[Data under study]

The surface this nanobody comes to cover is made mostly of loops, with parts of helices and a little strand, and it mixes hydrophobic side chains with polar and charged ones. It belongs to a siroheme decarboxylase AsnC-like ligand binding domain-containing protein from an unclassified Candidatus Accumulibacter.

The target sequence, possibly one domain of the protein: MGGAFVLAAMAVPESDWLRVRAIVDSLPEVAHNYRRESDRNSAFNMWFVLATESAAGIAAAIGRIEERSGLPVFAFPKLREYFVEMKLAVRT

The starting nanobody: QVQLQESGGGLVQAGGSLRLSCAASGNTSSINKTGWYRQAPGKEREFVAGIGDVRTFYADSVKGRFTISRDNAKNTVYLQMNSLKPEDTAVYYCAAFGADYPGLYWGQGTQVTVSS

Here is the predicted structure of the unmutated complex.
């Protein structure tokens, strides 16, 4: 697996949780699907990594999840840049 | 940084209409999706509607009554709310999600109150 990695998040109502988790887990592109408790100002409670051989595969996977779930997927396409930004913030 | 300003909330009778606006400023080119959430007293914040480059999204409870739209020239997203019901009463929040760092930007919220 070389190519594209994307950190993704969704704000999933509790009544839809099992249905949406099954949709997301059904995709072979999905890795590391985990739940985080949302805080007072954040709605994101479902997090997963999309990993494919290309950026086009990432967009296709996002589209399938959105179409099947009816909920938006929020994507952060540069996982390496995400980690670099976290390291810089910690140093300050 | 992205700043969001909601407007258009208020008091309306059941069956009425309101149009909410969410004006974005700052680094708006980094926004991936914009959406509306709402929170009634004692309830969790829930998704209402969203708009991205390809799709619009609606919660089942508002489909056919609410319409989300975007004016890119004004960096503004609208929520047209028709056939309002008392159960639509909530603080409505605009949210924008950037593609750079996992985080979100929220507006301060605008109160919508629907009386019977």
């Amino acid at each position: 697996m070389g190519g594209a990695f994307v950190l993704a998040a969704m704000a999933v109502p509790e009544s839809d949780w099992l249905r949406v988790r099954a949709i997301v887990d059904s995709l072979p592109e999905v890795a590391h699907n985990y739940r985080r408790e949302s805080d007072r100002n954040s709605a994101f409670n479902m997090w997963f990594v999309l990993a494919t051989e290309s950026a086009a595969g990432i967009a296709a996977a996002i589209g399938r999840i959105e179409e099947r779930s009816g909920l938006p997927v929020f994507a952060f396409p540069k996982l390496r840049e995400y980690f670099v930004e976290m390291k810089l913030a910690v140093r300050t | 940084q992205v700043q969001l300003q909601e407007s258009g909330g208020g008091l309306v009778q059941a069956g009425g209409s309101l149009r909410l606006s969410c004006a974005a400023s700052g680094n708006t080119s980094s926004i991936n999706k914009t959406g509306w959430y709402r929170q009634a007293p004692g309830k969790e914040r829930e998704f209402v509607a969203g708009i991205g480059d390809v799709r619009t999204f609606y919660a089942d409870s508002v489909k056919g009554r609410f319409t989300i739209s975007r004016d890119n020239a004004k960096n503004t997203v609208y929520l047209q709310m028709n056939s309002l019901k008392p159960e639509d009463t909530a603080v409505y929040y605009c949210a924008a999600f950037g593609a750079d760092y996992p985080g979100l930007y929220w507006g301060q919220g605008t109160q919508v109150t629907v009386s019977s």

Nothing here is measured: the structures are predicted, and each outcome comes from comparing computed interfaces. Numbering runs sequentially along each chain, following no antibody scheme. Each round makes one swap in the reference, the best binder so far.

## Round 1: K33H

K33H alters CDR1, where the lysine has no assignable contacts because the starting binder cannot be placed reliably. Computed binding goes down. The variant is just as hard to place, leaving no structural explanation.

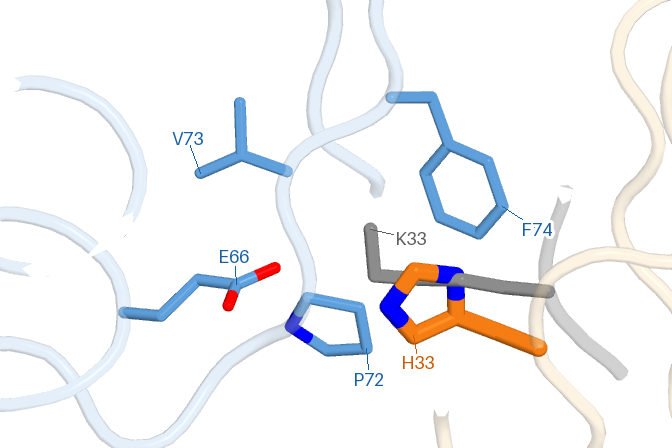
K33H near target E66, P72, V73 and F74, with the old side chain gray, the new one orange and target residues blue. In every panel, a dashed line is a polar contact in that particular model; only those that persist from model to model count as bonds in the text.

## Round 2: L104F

[/Data under study]

**Directions:**
Nothing beyond the lines from the start of the entries through the line with "Here is the" should appear. Repeat those lines exactly, both ends included.

**Expected answer:**
The surface this nanobody comes to cover is made mostly of loops, with parts of helices and a little strand, and it mixes hydrophobic side chains with polar and charged ones. It belongs to a siroheme decarboxylase AsnC-like ligand binding domain-containing protein from an unclassified Candidatus Accumulibacter.

The target sequence, possibly one domain of the protein: MGGAFVLAAMAVPESDWLRVRAIVDSLPEVAHNYRRESDRNSAFNMWFVLATESAAGIAAAIGRIEERSGLPVFAFPKLREYFVEMKLAVRT

The starting nanobody: QVQLQESGGGLVQAGGSLRLSCAASGNTSSINKTGWYRQAPGKEREFVAGIGDVRTFYADSVKGRFTISRDNAKNTVYLQMNSLKPEDTAVYYCAAFGADYPGLYWGQGTQVTVSS

Here is the predicted structure of the unmutated complex.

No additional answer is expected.